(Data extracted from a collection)
=== Section Start ===
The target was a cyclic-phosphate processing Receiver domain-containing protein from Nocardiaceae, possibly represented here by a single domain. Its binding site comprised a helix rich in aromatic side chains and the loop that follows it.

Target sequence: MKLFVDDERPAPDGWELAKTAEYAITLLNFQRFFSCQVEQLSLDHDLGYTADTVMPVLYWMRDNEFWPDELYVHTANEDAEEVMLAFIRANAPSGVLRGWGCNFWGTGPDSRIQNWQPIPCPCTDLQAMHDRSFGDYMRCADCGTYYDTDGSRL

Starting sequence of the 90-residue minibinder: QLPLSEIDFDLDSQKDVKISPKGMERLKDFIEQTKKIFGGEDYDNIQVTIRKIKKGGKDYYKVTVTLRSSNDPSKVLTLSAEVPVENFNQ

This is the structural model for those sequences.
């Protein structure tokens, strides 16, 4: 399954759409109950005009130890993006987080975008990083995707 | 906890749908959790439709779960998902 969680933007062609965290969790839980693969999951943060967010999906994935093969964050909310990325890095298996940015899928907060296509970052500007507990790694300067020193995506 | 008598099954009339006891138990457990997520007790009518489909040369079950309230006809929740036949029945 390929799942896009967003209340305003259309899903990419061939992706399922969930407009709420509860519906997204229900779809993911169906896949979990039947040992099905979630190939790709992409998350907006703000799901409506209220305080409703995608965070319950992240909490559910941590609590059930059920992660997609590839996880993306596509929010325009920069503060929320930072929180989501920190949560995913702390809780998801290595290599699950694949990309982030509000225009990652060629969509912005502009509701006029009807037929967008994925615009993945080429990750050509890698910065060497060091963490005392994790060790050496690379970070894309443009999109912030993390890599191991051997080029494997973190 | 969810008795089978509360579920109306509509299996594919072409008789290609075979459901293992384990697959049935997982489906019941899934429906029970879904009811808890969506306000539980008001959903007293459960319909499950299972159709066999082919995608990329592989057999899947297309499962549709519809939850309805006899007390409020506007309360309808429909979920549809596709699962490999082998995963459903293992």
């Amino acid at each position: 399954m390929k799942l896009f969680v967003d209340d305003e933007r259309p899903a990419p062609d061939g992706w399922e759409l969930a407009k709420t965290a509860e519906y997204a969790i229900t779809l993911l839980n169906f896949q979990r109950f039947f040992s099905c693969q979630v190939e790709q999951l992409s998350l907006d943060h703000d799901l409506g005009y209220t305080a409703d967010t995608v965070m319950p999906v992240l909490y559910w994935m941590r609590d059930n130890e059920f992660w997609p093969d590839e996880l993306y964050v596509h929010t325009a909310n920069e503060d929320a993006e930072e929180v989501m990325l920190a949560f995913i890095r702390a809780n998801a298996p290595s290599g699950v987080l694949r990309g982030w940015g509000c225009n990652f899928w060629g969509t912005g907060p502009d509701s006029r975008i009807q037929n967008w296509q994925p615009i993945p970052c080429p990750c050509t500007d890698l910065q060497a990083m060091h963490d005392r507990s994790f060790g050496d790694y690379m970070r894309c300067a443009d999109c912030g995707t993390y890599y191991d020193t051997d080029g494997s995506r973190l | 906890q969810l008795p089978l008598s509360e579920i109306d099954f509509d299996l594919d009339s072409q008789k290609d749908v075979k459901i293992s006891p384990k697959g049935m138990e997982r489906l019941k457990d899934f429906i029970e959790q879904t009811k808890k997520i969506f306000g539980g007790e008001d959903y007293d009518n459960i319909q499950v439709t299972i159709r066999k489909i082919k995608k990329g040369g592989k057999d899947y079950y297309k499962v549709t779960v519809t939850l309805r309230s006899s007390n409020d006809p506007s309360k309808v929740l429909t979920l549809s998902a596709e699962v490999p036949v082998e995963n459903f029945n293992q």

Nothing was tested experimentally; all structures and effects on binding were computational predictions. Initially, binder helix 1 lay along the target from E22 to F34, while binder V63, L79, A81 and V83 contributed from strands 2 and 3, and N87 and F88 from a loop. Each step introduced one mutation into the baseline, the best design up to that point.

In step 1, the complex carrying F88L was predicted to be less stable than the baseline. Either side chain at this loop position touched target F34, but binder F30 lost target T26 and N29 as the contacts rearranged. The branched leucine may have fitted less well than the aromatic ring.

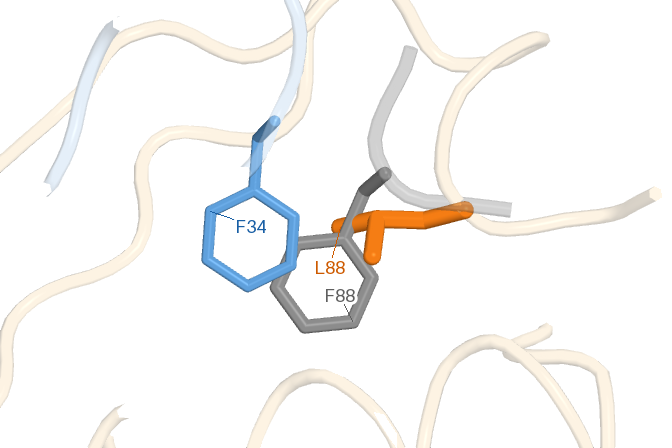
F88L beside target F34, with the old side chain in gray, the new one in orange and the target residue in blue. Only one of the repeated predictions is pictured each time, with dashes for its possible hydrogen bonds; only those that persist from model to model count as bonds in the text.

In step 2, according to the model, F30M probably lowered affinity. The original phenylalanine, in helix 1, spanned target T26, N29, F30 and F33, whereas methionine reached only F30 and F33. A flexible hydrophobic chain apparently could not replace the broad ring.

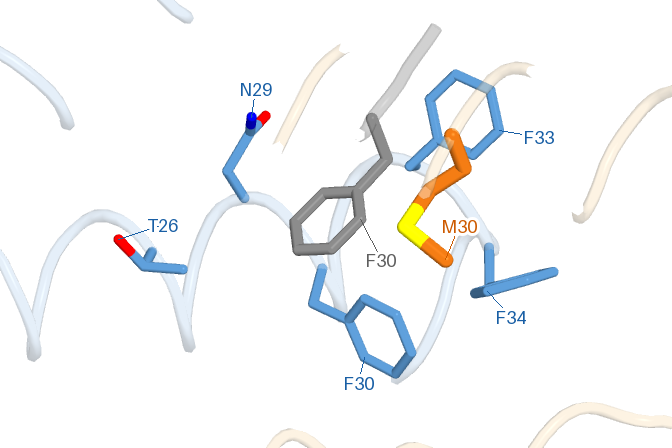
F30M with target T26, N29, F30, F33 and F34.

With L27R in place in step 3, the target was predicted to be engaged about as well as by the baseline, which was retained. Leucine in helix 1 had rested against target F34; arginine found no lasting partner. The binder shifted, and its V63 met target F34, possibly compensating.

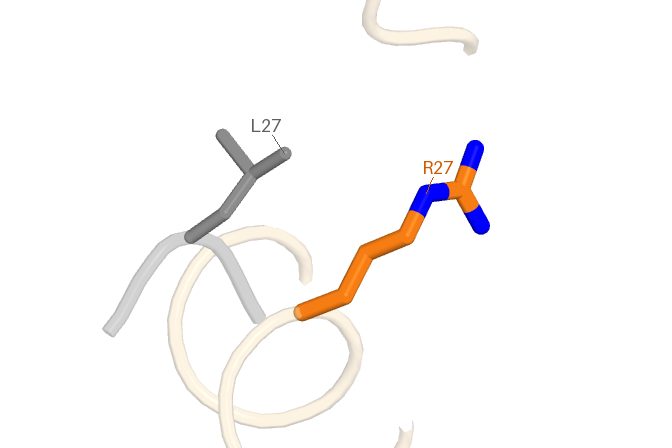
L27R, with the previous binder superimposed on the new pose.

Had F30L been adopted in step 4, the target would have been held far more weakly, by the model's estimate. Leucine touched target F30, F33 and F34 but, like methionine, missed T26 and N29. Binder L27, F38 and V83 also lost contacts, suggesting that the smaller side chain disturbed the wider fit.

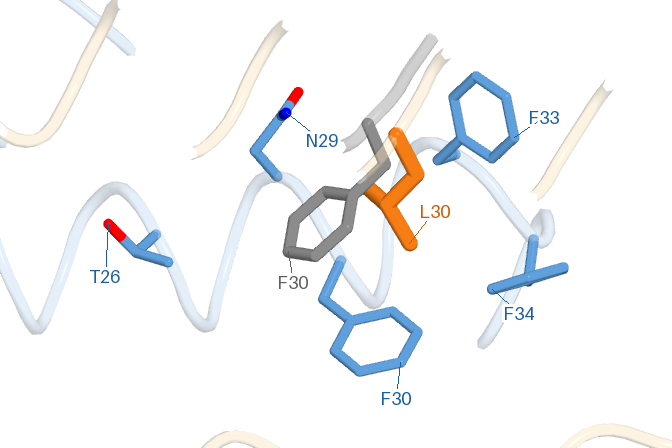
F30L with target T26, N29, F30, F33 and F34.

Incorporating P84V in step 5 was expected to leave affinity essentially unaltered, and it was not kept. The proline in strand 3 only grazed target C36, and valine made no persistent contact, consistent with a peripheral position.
=== Section End ===
• _Task statement_
I'd like the lines above from the one with "Starting sequence of" up to and including the one with "This is the" copied exactly, with no other lines.

• _Output_
Starting sequence of the 90-residue minibinder: QLPLSEIDFDLDSQKDVKISPKGMERLKDFIEQTKKIFGGEDYDNIQVTIRKIKKGGKDYYKVTVTLRSSNDPSKVLTLSAEVPVENFNQ

This is the structural model for those sequences.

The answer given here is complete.